I also notice that Pemulis overhears Rusk's silly Oedipal mother speech right before stumbling across John Wayne and Avril.
I thought that scene was absolutely hilarious. I loved the descriptions of their outfits and their reactions when they're caught. One thing that I noticed is that Pemulis is very self-conscious about his fly. He checks it on 552 and then clasps his hands over it on 553. I don't know if this means anything or if he's just prone to forgetting to zip up his pants.
I was also wondering why John Wayne stuck his head in Hal's doorway and didn't say anything.
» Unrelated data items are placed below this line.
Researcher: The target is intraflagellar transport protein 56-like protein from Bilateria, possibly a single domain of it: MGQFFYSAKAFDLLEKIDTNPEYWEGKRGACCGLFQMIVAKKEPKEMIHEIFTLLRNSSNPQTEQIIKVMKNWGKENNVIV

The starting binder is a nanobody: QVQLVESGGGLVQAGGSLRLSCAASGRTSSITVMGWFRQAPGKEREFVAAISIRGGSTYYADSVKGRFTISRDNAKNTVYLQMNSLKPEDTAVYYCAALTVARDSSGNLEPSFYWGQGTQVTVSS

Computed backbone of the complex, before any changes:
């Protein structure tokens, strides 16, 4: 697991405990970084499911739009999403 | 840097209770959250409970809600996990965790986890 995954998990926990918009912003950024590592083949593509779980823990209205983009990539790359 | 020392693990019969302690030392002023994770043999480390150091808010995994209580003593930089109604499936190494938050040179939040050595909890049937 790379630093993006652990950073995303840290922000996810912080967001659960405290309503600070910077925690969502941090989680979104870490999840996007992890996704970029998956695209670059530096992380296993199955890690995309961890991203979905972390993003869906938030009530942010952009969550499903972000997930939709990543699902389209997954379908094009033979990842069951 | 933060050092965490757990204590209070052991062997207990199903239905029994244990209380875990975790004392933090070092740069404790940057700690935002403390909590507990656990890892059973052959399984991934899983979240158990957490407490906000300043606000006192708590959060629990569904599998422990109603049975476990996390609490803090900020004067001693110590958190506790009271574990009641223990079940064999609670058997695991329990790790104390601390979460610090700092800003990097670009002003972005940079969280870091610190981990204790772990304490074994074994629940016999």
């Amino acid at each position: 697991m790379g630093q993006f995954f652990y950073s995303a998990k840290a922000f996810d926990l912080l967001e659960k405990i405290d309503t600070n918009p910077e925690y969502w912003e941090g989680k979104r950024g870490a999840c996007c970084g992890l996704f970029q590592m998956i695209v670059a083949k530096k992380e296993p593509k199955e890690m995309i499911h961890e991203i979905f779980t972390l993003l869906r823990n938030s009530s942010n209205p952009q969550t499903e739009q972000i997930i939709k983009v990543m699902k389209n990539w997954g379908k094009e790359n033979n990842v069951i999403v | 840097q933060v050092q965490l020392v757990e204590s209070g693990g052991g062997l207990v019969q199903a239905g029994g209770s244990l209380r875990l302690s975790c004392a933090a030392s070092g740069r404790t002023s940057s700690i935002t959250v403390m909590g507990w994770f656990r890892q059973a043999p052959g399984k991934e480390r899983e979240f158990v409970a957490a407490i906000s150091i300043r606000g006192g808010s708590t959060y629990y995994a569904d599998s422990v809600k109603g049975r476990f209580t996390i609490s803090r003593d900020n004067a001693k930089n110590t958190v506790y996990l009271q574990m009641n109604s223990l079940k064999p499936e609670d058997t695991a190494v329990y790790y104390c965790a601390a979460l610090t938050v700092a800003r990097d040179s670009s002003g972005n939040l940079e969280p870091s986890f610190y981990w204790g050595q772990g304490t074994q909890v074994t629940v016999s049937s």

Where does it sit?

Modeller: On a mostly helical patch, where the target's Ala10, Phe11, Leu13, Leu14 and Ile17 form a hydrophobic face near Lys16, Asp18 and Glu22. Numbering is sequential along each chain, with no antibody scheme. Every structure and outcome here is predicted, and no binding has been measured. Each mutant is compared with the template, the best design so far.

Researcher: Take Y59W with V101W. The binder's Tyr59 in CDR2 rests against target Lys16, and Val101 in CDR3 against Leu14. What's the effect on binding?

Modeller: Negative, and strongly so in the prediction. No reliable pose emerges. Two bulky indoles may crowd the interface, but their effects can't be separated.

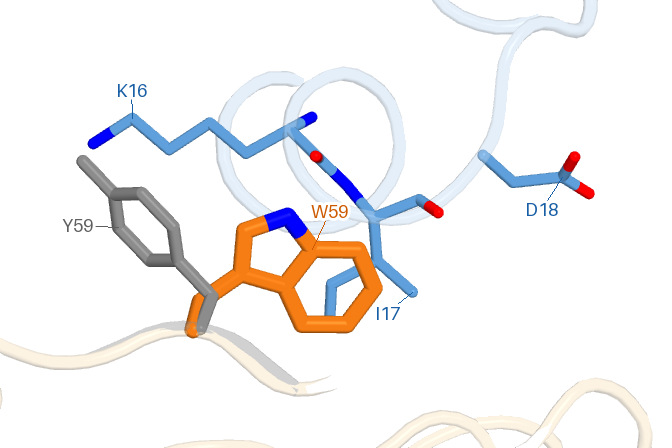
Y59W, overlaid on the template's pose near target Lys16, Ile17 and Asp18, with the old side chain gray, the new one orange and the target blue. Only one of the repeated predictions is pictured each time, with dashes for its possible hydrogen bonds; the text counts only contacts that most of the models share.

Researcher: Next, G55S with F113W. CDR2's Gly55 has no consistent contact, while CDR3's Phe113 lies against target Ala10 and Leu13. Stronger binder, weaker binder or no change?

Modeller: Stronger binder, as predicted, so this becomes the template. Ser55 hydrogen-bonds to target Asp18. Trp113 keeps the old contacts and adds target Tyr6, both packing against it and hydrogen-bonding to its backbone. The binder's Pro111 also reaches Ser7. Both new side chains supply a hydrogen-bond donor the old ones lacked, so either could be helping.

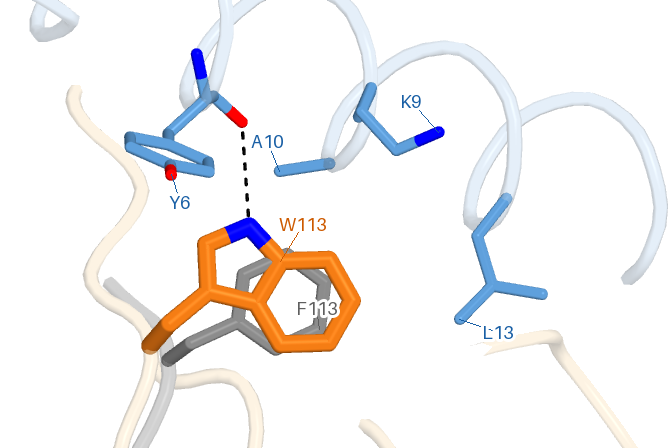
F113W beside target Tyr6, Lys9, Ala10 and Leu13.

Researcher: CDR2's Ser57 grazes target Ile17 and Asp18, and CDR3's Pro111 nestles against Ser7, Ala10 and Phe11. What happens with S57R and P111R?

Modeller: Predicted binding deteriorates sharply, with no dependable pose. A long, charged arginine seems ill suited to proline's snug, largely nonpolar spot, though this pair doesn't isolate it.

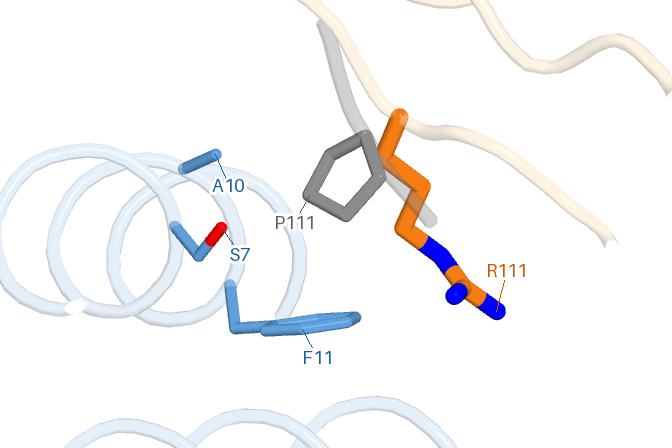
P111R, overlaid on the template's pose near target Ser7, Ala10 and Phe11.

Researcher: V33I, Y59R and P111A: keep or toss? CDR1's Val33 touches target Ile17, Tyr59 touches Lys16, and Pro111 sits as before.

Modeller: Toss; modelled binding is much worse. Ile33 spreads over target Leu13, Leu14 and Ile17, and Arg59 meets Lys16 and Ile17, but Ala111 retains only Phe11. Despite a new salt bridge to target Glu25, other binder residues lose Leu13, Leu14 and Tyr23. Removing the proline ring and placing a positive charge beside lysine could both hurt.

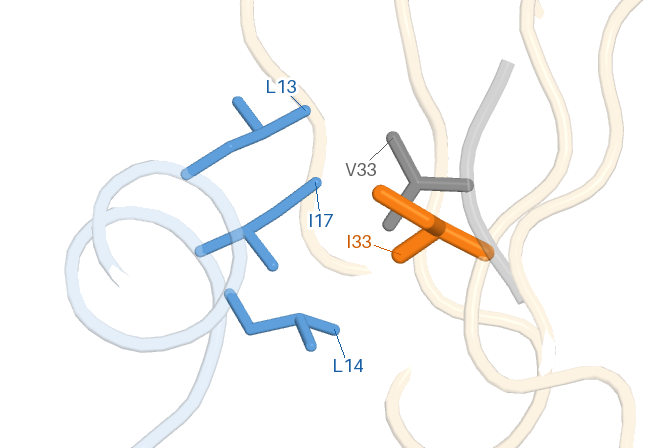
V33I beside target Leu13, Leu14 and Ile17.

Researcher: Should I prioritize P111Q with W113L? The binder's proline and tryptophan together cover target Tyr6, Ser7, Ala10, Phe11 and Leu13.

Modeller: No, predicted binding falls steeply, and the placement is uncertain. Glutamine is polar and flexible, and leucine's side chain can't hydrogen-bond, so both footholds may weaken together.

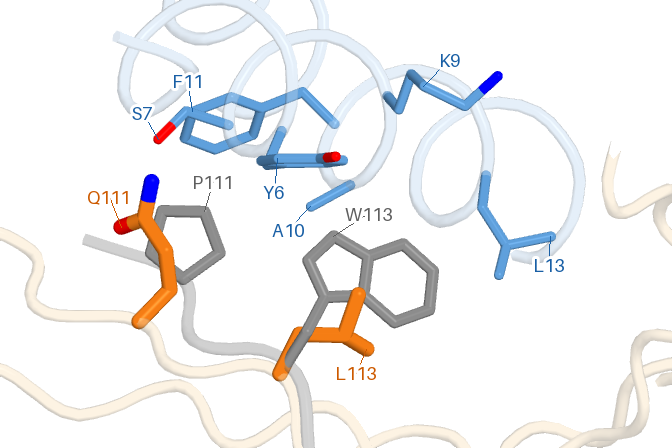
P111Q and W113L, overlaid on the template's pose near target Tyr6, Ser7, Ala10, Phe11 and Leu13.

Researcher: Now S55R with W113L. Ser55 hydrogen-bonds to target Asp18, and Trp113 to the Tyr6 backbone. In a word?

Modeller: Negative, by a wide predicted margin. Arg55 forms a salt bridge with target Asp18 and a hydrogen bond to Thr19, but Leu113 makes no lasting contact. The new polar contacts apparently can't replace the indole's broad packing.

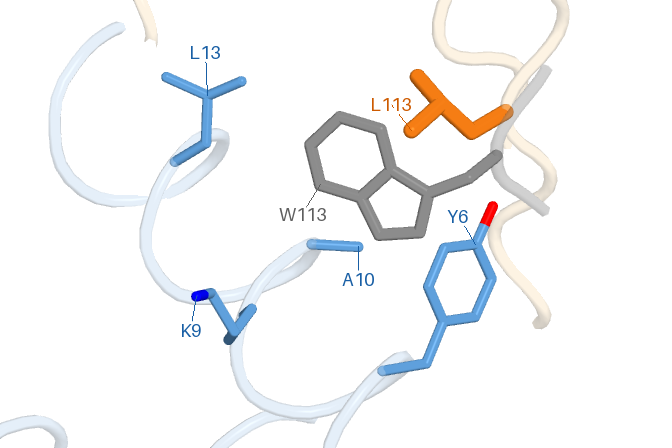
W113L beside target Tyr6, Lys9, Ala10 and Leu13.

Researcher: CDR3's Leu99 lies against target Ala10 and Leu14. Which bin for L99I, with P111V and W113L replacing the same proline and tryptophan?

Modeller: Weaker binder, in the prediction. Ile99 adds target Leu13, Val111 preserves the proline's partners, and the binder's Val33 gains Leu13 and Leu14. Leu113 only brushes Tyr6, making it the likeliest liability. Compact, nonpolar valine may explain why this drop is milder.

Is it because he feels guilty for getting caught with Hal's mom?
Yeah, that scene was hilarious and awkward to say the least. I'd definitely tie the football uniform connection to Orin, since that seems to be Orin's sport. Why would Wayne have a football uniform, anyways, if he's totally dedicated to tennis? Something tells me the outfits were Avril's idea. And it was interesting to see Avril, who is often described as cleverly manipulative and controlling, as essentially dumbfounded and powerless, caught having sex with a student in a highschool cheerleading outfit. I guess everyone has their weaknesses/embarassing secrets in this book.
In the context of the rest of the novel, I was struck by how harmless this sexual fetish seemed compared to other pathologies that ritualize life - tennis, drugs, AA, to name a few. The guy who kills animals (Lenz, I think) talks about using cocaine to unwind. Is it so bad if Avril uses role-playing to unwind? I was also reminded of one of my favorite sections of GR, where Thanatz offers his theory of sado-anarchism: "If S and M could be established universally, at the family level, the state would wither away" (748). We don't see much of the state, of "Them," in Infinite Jest, but I think the systemic critique is still very much there.
Well, it can be problematic just because student-teacher relations in a boarding school...well, there you go.
And the really curious thing about it would be if it is hinting at the incest...
Although it was more funny than the horrifying, certainly.